Of the six states that have approved a Shoot-Down Law, however, only two (Colombia and Peru) officially claim to be involved in an actual non-international armed conflict. A state cannot simply decide to apply the law of war in the absence of a conflict. It first needs to comply with the requirements of the Tadic standard of intensity and organization. In Argentina, Bolivia, Brazil, and Venezuela there simply is no organized armed group attacking the state with a sufficient level of intensity to justify the application of these rules. If there are no hostilities, then there can be no hostile acts. What these states are doing is simply ignoring human rights law and conducting what could very well end up constituting veiled extrajudicial executions.

But even Colombia and Peru are not properly complying with international humanitarian law. In a non-international armed conflict, lethal force in the conduct of hostilities is used against a small subgroup of individuals – those directly participating in hostilities. According to the ICRC, there are three requirements that need to be met before one can say that an act constitutes direct participation in hostilities:

“(1) the act must be likely to adversely affect the military operations or military capacity of a party to an armed conflict or, alternatively, to inflict death, injury, or destruction on persons or objects protected against direct attack (threshold of harm), and
(2) there must be a direct causal link between the act and the harm likely to result either from that act, or from a coordinated military operation of which that act constitutes an integral part (direct causation), and
(3) the act must be specifically designed to directly cause the required threshold of harm in support of a party to the conflict and to the detriment of another (belligerent nexus)”.

Mere transportation of narcotic substances fails to meet this standard, as it is a separate crime that doesn’t harm one party or the other (there would be no threshold of harm, no direct causation and no belligerent nexus).

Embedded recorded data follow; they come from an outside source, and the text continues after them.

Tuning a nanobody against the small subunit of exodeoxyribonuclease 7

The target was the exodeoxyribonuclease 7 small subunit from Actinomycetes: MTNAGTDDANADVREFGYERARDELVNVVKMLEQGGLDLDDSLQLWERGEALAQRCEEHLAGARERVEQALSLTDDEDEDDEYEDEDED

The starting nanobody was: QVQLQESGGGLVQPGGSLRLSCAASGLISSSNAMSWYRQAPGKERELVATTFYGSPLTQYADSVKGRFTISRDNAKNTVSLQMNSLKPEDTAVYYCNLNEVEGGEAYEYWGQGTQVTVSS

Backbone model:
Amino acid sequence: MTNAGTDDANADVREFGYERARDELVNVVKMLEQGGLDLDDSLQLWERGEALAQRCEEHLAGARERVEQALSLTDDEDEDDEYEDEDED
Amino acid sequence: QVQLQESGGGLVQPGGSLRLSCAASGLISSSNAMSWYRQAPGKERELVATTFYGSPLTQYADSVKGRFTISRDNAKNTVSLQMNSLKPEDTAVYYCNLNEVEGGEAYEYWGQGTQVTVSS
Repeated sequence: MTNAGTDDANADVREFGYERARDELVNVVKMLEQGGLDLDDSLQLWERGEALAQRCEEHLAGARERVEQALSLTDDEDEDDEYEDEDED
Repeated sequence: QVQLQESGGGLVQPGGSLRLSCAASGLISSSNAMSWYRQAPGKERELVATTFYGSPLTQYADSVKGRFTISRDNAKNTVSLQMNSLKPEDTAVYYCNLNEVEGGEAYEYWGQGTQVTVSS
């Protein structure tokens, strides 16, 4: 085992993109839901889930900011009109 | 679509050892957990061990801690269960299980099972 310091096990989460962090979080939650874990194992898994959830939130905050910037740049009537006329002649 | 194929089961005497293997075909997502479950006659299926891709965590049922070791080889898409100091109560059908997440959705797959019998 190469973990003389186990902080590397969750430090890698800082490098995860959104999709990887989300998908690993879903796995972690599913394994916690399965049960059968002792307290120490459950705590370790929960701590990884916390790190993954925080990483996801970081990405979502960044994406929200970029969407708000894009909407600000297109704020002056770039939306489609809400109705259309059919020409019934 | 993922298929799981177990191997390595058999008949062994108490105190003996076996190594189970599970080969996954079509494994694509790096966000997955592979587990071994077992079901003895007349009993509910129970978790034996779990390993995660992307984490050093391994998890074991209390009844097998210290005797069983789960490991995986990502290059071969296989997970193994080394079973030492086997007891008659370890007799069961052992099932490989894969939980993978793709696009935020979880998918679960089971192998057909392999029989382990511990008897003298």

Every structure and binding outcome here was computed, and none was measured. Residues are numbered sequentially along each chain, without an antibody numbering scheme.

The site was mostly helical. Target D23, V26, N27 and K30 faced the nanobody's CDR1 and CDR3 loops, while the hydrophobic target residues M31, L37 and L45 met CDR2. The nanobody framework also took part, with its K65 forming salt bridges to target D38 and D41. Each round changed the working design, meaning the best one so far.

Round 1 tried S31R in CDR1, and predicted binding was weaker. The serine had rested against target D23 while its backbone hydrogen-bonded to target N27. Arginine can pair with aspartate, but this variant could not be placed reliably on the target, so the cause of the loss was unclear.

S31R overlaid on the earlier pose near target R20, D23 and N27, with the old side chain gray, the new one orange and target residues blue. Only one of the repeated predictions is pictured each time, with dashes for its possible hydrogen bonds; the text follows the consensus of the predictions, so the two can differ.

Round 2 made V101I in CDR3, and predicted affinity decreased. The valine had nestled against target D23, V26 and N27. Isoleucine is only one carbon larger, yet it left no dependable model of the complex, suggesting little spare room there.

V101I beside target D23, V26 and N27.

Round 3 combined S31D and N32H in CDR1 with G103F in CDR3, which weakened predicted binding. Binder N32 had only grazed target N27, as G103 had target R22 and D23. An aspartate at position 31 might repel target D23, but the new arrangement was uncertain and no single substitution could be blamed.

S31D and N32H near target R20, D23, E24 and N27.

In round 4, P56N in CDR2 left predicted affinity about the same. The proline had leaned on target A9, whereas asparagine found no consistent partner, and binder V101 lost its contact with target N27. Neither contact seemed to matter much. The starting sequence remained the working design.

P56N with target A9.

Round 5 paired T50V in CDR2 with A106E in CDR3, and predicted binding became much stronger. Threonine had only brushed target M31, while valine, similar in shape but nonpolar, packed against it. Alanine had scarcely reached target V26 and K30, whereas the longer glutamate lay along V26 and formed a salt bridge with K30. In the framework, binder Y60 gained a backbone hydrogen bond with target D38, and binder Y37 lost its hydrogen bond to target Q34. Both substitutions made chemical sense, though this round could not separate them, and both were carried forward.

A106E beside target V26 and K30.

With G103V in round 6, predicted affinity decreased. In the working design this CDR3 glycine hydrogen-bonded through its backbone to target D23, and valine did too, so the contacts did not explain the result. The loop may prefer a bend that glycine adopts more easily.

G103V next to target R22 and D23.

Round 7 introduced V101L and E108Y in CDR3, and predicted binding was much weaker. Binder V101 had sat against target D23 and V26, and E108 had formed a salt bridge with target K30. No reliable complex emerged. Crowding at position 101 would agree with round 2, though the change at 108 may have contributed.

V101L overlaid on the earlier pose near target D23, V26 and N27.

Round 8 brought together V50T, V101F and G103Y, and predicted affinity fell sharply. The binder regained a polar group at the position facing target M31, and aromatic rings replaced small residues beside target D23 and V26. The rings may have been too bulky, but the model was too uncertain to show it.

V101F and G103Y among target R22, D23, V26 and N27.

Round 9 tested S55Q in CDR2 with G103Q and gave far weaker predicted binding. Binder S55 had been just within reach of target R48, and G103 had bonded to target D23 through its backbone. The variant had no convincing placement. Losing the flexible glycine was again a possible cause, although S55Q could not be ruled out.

Moreover, even if a specific drug lord is shown to be sporadically collaborating with a party to an armed conflict, say by paying the armed group in exchange for security, such a contribution would not have a direct causal link with the harm caused by the group’s attacks on the other party to the conflict. In the words of the ICRC:

“[I]ndividual conduct that merely builds up or maintains the capacity of a party to harm its adversary, or which otherwise only indirectly causes harm, is excluded from the concept of direct participation in hostilities. For example, (…) providing [the adversary of a party to an armed conflict] with supplies and services (such as electricity, fuel, construction material, finances and financial services) would have a potentially important, but still indirect, impact on the military capacity or operations of that party”.

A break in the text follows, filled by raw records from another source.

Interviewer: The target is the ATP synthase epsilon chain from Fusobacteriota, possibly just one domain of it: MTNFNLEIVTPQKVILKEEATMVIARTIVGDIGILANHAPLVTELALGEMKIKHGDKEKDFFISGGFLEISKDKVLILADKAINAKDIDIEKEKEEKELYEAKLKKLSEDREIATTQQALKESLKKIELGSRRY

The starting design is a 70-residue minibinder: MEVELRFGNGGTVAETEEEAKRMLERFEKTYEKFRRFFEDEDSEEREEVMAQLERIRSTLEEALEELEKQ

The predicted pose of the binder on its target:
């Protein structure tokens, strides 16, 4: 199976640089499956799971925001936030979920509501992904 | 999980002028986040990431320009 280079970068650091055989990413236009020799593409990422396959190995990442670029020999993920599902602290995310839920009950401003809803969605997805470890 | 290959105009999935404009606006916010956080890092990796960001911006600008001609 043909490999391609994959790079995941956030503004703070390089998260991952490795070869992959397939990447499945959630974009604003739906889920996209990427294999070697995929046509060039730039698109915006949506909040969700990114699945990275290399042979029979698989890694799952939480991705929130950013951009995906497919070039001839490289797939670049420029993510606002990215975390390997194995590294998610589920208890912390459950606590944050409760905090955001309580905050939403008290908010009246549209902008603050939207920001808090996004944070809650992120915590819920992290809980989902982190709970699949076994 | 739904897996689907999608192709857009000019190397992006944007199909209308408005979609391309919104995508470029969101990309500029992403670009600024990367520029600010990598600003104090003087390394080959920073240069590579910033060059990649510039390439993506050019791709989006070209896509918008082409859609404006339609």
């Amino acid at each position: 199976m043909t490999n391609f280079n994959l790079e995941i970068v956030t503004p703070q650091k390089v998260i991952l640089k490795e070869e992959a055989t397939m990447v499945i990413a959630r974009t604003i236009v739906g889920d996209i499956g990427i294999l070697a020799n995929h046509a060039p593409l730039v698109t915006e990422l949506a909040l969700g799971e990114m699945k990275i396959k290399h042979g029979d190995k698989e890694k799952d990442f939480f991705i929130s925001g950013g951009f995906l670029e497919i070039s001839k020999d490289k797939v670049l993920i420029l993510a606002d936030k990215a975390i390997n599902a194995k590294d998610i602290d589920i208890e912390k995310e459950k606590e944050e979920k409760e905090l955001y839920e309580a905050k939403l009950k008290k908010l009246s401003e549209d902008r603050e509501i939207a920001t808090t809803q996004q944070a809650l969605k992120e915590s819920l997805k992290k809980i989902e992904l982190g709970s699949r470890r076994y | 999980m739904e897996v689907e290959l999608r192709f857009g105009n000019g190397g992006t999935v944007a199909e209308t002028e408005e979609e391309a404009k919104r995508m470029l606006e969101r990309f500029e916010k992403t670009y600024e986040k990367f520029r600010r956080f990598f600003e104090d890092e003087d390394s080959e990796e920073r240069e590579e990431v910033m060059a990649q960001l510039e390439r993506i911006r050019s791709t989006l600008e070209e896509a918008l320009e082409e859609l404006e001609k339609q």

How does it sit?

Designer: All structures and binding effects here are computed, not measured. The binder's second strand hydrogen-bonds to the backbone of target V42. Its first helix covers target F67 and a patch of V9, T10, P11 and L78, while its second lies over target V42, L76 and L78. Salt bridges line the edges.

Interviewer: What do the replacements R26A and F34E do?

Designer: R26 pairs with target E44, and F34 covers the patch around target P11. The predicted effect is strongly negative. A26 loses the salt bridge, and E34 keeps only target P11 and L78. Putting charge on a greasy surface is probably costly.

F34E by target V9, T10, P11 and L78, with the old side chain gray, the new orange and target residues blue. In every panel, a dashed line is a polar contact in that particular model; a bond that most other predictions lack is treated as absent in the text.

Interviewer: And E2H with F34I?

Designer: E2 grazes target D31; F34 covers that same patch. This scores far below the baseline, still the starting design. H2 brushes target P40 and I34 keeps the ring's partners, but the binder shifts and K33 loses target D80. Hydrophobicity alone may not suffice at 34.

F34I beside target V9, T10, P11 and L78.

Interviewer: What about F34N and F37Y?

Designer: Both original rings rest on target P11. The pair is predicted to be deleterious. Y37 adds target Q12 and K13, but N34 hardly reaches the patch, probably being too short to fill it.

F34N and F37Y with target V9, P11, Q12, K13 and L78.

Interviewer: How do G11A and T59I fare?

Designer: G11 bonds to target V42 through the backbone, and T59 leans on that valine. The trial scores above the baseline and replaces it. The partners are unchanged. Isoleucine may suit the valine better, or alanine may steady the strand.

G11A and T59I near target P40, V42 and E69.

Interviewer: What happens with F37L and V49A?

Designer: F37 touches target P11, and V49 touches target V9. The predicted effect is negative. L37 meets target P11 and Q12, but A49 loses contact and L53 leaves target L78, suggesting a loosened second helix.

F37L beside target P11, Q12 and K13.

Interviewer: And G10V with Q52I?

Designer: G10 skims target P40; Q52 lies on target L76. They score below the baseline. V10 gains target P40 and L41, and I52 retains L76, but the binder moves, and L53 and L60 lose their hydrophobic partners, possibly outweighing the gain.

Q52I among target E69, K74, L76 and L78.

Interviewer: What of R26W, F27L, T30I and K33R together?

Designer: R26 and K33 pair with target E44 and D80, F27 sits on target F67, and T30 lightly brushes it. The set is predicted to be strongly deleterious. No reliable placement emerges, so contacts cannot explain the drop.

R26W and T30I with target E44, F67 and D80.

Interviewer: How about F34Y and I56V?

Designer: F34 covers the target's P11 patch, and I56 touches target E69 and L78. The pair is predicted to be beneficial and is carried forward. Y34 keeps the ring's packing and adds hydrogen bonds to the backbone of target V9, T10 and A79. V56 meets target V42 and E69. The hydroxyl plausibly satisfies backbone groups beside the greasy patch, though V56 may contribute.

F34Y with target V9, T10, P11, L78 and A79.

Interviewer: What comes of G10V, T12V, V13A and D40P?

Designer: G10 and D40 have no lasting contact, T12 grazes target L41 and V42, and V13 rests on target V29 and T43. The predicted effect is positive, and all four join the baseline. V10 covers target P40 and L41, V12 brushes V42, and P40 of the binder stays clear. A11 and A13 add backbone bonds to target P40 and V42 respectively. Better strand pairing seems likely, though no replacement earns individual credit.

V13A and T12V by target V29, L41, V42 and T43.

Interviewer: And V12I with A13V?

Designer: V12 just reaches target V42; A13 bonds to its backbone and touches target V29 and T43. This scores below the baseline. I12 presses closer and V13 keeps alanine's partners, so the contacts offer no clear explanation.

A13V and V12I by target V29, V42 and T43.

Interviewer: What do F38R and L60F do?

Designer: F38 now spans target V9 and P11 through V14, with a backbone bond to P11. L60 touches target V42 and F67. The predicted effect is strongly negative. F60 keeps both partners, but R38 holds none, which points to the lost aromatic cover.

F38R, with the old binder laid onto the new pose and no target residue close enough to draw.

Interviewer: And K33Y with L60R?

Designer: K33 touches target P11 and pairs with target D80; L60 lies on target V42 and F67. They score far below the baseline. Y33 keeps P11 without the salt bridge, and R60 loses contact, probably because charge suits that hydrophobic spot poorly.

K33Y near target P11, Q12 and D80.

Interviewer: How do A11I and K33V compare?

This means that the drug lords themselves would need to be directly participating in hostilities before they could be targeted in the way that Shoot-Down Laws provide for. That is, they should possess what the ICRC calls a “continuous combat function” within a particular organized armed group. In other words:

“For the practical purposes of the principle of distinction, therefore, membership in such groups cannot depend on abstract affiliation, family ties, or other criteria prone to error, arbitrariness or abuse. Instead, membership must depend on whether the continuous function assumed by an individual corresponds to that collectively exercised by the group as a whole, namely the conduct of hostilities on behalf of a non- State party to the conflict”.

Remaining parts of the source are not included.